:: WORK INSTRUCTIONS ::
Please copy the lines below exactly, from the first one through the line showing "Here is the".

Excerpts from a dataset
────────────────────────────────────────

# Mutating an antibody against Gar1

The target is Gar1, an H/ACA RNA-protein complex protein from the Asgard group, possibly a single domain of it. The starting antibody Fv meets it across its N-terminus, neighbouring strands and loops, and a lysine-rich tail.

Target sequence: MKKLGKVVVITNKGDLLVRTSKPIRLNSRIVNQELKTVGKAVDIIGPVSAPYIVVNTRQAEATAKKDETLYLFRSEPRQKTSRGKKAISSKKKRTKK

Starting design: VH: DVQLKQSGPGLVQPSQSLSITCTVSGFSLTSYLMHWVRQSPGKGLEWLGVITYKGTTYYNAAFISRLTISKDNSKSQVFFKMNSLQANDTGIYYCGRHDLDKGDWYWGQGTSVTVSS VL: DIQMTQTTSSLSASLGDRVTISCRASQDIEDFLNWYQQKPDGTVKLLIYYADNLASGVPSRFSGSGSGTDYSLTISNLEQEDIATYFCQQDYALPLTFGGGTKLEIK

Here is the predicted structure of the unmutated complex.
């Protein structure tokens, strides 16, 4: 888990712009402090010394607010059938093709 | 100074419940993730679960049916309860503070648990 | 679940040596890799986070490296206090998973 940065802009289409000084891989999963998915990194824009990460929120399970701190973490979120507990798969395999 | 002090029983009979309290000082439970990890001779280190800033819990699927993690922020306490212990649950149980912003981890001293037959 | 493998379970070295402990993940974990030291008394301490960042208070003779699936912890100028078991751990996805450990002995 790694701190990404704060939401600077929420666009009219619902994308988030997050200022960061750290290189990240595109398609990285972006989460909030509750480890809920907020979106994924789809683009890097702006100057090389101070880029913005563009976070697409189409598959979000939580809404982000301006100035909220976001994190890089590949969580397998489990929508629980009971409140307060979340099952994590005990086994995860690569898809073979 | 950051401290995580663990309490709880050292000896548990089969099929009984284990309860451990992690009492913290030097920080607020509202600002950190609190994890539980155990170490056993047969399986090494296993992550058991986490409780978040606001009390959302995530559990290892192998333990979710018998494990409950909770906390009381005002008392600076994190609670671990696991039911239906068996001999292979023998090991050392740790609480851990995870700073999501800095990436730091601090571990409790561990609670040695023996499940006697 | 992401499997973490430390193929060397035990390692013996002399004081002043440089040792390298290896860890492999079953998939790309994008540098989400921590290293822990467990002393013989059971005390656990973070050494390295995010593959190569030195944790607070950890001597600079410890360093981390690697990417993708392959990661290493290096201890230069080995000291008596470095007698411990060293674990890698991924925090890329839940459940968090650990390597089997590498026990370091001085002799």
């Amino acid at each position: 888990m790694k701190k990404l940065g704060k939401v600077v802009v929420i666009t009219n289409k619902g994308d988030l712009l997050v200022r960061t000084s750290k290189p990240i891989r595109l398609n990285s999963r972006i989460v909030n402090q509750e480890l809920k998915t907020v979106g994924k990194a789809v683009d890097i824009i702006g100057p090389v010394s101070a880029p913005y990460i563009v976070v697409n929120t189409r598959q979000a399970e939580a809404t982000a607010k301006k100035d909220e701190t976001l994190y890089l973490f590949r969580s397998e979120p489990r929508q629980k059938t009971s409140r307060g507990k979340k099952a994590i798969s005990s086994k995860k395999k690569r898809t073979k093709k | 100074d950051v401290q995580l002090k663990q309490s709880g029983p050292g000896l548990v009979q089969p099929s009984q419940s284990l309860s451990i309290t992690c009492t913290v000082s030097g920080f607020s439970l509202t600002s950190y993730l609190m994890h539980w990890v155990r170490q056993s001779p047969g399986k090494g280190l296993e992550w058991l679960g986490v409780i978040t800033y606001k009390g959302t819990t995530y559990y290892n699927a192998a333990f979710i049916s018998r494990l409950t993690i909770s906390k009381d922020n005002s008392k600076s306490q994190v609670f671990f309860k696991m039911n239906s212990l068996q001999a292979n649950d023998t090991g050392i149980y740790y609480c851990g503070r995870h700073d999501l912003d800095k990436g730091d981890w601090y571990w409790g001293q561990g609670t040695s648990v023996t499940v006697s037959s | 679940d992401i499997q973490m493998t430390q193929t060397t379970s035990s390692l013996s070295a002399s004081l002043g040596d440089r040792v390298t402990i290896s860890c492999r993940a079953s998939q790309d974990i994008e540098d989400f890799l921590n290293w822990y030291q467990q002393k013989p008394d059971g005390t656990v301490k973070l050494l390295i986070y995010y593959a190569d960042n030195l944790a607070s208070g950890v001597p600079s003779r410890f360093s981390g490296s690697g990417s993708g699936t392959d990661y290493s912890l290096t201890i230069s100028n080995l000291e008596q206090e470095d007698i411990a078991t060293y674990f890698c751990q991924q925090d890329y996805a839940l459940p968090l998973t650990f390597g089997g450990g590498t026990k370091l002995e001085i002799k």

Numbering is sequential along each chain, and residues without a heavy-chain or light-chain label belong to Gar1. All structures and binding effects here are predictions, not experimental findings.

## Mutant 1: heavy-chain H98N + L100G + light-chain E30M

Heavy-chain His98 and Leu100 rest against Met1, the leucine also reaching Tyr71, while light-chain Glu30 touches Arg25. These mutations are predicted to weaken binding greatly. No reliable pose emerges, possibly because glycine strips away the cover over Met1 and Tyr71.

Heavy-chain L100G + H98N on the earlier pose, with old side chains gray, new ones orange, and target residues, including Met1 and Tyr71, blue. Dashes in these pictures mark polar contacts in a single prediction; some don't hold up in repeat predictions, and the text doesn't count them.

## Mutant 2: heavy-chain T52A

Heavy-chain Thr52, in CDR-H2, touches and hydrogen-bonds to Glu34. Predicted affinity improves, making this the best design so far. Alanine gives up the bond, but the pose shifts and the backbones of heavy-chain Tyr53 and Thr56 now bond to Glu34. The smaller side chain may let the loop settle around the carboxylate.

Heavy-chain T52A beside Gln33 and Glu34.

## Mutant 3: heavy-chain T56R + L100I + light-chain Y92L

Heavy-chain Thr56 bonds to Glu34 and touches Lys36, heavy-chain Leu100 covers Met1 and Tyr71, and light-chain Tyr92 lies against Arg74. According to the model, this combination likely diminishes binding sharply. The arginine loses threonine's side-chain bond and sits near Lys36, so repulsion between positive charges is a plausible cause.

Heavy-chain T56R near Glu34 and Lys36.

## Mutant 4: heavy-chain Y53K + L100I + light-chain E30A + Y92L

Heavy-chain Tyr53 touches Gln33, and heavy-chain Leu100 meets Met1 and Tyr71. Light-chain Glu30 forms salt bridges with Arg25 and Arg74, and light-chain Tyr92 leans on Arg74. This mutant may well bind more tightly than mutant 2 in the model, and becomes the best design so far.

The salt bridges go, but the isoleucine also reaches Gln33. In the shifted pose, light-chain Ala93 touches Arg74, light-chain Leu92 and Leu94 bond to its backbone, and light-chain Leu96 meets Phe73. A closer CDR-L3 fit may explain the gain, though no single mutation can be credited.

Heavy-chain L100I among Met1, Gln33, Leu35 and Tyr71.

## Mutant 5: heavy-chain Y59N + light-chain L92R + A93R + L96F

────────────────────────────────────────

:: ANSWER SPACE ::
# Mutating an antibody against Gar1

The target is Gar1, an H/ACA RNA-protein complex protein from the Asgard group, possibly a single domain of it. The starting antibody Fv meets it across its N-terminus, neighbouring strands and loops, and a lysine-rich tail.

Target sequence: MKKLGKVVVITNKGDLLVRTSKPIRLNSRIVNQELKTVGKAVDIIGPVSAPYIVVNTRQAEATAKKDETLYLFRSEPRQKTSRGKKAISSKKKRTKK

Starting design: VH: DVQLKQSGPGLVQPSQSLSITCTVSGFSLTSYLMHWVRQSPGKGLEWLGVITYKGTTYYNAAFISRLTISKDNSKSQVFFKMNSLQANDTGIYYCGRHDLDKGDWYWGQGTSVTVSS VL: DIQMTQTTSSLSASLGDRVTISCRASQDIEDFLNWYQQKPDGTVKLLIYYADNLASGVPSRFSGSGSGTDYSLTISNLEQEDIATYFCQQDYALPLTFGGGTKLEIK

Here is the predicted structure of the unmutated complex.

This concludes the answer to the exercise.